═════ DATASET RECORDS ═════
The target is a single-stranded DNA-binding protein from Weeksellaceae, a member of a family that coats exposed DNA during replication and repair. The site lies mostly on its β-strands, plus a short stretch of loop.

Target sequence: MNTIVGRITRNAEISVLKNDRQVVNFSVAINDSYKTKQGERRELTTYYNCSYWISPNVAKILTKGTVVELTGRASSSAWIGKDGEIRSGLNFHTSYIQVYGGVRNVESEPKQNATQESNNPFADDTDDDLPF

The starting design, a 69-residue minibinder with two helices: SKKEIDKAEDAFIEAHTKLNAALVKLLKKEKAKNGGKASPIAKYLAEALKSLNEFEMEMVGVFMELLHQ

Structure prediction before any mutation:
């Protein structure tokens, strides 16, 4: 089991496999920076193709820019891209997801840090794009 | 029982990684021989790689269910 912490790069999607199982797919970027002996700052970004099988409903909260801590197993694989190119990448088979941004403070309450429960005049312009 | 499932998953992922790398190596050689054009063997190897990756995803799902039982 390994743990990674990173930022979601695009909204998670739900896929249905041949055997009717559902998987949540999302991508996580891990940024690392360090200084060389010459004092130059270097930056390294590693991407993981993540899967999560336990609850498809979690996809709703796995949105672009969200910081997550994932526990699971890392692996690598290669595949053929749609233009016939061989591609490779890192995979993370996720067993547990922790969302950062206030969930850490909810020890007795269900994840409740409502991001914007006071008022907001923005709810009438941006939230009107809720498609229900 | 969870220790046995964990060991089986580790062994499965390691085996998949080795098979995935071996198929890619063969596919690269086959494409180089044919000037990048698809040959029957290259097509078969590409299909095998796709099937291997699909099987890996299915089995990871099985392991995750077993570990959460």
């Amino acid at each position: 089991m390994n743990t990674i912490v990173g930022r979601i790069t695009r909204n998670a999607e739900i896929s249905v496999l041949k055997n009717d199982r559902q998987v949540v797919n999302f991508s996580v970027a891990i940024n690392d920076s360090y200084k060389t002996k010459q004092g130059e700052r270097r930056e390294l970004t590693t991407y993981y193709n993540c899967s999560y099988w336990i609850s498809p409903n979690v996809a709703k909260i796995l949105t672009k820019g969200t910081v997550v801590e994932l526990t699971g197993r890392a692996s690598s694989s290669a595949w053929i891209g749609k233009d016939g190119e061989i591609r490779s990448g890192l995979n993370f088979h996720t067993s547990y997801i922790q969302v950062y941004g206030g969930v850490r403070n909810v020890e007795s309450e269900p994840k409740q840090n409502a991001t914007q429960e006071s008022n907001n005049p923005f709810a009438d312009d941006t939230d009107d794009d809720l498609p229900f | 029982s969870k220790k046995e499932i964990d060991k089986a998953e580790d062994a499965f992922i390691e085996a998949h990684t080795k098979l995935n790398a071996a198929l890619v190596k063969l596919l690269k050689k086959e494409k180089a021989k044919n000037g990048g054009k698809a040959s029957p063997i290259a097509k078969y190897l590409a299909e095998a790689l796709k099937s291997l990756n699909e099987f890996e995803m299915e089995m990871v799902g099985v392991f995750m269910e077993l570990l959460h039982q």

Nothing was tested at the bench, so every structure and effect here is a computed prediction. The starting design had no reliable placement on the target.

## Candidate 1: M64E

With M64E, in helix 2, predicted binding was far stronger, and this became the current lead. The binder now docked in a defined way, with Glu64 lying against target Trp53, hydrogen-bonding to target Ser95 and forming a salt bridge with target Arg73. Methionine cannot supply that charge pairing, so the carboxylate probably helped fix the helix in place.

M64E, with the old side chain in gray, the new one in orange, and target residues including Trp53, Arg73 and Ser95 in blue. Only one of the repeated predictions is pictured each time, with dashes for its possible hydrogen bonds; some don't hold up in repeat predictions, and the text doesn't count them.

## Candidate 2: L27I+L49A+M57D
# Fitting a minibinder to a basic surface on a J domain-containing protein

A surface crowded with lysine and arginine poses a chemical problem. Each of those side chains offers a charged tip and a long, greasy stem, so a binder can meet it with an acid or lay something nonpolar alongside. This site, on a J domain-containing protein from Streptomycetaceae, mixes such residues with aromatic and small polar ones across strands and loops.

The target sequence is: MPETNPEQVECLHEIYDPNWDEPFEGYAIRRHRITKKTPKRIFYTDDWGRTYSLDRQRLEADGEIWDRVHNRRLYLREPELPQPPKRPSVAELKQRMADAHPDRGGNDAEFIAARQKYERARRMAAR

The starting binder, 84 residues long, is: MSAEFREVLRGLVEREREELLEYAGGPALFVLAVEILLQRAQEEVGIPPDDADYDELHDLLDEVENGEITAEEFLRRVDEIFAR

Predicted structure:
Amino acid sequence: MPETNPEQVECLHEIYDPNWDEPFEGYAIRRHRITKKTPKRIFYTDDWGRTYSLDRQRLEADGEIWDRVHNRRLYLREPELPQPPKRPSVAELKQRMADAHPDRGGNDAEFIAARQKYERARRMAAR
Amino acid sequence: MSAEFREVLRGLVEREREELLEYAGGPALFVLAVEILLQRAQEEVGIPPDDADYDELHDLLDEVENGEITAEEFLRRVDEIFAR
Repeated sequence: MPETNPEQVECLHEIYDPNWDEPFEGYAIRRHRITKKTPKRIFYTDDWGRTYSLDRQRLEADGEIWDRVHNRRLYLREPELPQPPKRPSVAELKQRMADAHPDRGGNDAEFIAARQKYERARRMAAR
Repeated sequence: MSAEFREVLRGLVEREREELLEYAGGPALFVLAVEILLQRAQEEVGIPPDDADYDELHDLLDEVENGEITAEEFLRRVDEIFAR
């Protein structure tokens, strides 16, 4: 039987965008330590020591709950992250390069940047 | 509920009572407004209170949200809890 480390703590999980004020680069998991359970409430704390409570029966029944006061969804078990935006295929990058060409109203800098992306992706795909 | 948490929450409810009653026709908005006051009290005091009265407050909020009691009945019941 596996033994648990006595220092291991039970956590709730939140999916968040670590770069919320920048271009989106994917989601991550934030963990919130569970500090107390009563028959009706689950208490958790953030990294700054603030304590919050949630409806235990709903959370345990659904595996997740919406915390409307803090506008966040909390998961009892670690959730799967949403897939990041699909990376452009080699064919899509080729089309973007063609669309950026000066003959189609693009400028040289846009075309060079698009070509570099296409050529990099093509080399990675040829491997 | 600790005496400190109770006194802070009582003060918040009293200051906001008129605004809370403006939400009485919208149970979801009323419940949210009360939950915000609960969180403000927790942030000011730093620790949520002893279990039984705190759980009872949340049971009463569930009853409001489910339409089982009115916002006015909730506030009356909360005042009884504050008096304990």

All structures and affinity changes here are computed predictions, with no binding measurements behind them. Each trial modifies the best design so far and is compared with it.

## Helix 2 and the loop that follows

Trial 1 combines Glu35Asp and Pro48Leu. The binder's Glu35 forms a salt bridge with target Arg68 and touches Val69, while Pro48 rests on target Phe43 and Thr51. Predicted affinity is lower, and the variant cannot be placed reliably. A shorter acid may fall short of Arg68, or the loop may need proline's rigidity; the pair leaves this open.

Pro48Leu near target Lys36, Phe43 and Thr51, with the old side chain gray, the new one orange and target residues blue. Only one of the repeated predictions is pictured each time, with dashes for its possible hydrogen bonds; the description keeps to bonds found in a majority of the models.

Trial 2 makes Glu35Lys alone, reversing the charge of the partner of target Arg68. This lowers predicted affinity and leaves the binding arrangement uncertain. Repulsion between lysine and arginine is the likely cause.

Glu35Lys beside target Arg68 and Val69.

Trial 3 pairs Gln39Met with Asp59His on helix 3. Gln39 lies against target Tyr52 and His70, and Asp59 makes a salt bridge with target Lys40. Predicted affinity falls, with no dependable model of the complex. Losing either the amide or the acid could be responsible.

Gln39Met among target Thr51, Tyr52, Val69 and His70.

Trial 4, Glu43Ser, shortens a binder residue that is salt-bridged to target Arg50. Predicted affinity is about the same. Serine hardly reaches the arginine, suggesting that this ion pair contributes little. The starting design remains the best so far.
═════
From the records above, copy every line that holds the word "MSAEFREVLRGLVEREREELLEYAGGPALFVLAVEILLQRAQEEVGIPPDDADYDELHDLLDEVENGEITAEEFLRRVDEIFAR".

> ANSWER TO THIS EXERCISE:
The starting binder, 84 residues long, is: MSAEFREVLRGLVEREREELLEYAGGPALFVLAVEILLQRAQEEVGIPPDDADYDELHDLLDEVENGEITAEEFLRRVDEIFAR
Amino acid sequence: MSAEFREVLRGLVEREREELLEYAGGPALFVLAVEILLQRAQEEVGIPPDDADYDELHDLLDEVENGEITAEEFLRRVDEIFAR
Repeated sequence: MSAEFREVLRGLVEREREELLEYAGGPALFVLAVEILLQRAQEEVGIPPDDADYDELHDLLDEVENGEITAEEFLRRVDEIFAR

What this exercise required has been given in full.